I can tell you that Wall Street is desperate to find a reason to invest in Europe. US markets have become far too concentrated, and vulnerable to shocks like the one we saw last week, when tech stocks plunged. America is also overdue a recession, which President Trump could easily trigger with his erratic actions. But investors want growth. And eurozone GDP numbers released last week showed regional growth flatlining, led by contractions in both Germany and France.
Investors aren’t the only ones who want to diversify. Europe, for its part, knows it needs more independence from US tech titans — and for reasons both economic and political. At a competitiveness conference I attended last week in Brussels, economist Benoît Cœuré, head of the French competition authority, mused that the weakening of Britain’s CMA, now headed by a former Amazon executive, is “a cautionary tale” about how political influence can thwart national sovereignty.

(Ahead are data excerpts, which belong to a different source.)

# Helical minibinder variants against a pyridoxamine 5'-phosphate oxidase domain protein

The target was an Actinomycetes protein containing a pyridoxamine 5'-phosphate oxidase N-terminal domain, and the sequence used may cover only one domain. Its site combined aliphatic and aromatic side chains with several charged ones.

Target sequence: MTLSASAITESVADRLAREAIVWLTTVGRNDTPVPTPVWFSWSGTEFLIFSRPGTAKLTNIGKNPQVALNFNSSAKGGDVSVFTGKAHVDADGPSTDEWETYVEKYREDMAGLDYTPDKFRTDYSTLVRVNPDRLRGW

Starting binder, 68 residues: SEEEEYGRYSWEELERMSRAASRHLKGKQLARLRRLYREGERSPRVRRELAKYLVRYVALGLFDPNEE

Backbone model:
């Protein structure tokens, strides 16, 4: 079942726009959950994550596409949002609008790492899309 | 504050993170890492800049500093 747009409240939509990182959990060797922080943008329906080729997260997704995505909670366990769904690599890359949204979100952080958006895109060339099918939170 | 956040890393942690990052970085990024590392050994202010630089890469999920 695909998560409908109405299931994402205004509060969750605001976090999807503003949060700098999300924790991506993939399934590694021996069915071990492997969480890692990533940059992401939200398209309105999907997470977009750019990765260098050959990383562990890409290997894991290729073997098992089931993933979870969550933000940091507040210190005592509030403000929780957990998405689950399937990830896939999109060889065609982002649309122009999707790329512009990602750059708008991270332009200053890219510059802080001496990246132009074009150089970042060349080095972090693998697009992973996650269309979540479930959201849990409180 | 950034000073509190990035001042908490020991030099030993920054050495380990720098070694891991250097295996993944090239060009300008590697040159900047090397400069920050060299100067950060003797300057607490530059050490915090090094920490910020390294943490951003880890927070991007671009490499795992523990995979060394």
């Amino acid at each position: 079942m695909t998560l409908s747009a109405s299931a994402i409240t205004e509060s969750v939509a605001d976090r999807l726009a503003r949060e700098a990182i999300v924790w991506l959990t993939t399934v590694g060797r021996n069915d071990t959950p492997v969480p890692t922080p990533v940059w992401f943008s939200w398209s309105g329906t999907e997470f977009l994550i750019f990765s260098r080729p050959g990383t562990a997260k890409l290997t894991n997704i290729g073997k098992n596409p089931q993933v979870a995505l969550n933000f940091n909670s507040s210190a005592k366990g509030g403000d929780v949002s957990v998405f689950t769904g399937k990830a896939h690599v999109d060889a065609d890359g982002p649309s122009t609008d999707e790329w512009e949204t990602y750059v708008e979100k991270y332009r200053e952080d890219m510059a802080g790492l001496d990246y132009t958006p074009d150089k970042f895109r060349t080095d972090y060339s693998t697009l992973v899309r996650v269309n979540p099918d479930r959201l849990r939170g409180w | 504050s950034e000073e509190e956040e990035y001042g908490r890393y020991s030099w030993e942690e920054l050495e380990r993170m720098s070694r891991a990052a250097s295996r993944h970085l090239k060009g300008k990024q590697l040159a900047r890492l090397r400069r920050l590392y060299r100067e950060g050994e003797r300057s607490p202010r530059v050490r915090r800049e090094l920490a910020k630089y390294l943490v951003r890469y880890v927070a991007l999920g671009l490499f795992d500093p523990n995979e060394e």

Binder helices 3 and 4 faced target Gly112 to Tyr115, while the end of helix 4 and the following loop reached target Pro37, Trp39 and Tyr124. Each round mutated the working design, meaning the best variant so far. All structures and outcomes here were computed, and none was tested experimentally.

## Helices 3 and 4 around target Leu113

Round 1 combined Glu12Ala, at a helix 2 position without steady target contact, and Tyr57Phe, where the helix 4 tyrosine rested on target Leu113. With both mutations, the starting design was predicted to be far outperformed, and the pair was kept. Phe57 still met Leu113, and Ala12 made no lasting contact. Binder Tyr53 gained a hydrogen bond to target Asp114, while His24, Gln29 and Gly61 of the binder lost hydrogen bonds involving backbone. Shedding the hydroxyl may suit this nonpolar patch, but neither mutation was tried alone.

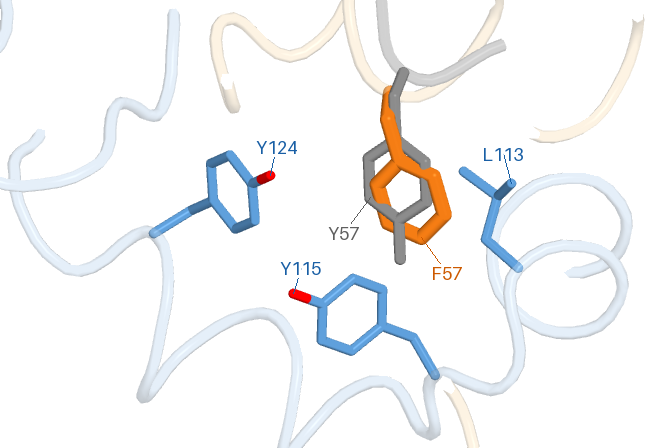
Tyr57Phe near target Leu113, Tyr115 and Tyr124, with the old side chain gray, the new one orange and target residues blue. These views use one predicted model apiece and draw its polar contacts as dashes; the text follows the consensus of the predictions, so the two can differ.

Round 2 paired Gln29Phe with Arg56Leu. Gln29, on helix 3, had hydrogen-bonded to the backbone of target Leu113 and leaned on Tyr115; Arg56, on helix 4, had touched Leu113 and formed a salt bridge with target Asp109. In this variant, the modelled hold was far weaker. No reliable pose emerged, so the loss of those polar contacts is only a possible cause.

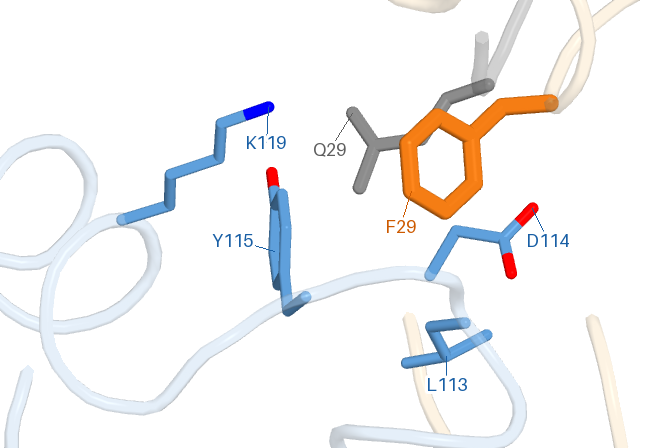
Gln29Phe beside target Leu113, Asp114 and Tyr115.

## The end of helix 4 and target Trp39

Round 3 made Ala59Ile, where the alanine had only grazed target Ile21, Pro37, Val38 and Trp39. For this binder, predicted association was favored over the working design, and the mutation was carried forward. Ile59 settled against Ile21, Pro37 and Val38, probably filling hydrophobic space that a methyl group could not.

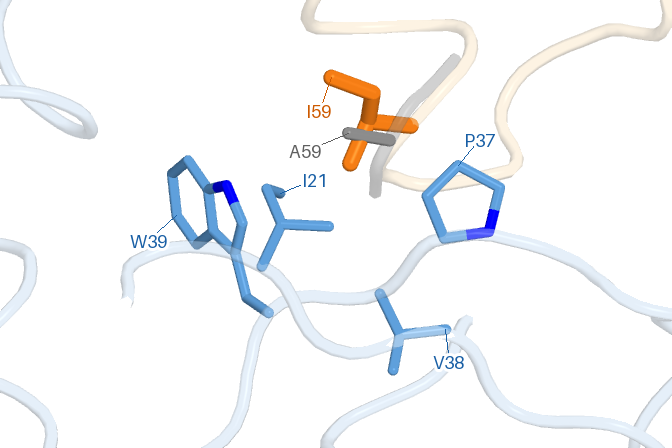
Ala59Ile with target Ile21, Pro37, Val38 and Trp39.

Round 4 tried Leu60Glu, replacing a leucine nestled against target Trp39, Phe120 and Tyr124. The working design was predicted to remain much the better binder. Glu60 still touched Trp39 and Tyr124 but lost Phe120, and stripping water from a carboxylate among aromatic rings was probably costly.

Trump has let it be known that he views European efforts to regulate large US tech companies as an unfair tax on American innovation. The obvious answer to such bullying is for Europe to jump start its own technology industry. The Compass report proposes “AI Gigafactories” to increase computer capacity, as well as new efforts to bolster biotech, robotics, quantum and space technologies. MEPs and chief executives at the competition conference were arguing that the EU should harmonise regulation and build its own digital infrastructure lest it become a technological “colony”.
Again, these are excellent aims. But they also reminded me of the conversation Europe has been having for two decades about capital market integration, deepening cross-border ties in the services industries and creating a true fiscal union. So far, so 2005.
But there is no time left. After the financial crisis, Europe made a critical mistake in shifting away from its efforts to create more domestic, inter-regional demand, opting to bolster exports instead. Since both China and the US are doubling down on their own manufacturing sectors, Europe is now left in the lurch. Even the most competitive export sectors are beginning to face their own “China shock”.
Production in Germany has been in decline for five years, as noted in a new report by Sander Tordoir, the chief economist of the Centre for European Reform, and American economist Brad Setser. Unfair Chinese industrial practices (including access to below market loans, raw materials and artificially cheap labour) are creating a growth and labour shock like the one Detroit suffered decades ago. Europe is now a prime location for dumping, and given that manufacturing in Germany represents 20 per cent of the economy and 5.5mn jobs, that’s both an economically and politically unsustainable place to be.
What to do? The continent needs more market integration and regulatory harmonisation, but also a fundamentally new trade and growth playbook. It must invest in its own AI infrastructure, but also work with the US and other countries hurt by cheap Chinese exports, like Brazil and Turkey. There are some things, like the problem of Chinese dumping, that everyone should agree on.
There’s low-hanging fruit to be had elsewhere. For example, Europeans should stop using their green subsidy money for things like heat pumps or EVs that are made in China. The EU needs some “Buy Europe” provisions. Those could be organised centrally, which could be the start of a shared approach to industrial strategy.
Germany would stand to benefit most. But in exchange for those subsidies, Germany would have to rethink its own approach to growth and trade. It might, as Setzer and Tordoir advise, back IMF scrutiny of countries with persistent and overly large trade surpluses.
All of this represents a big change to Europe’s status quo. But it no longer has a choice. Greater competitiveness is now part of survival.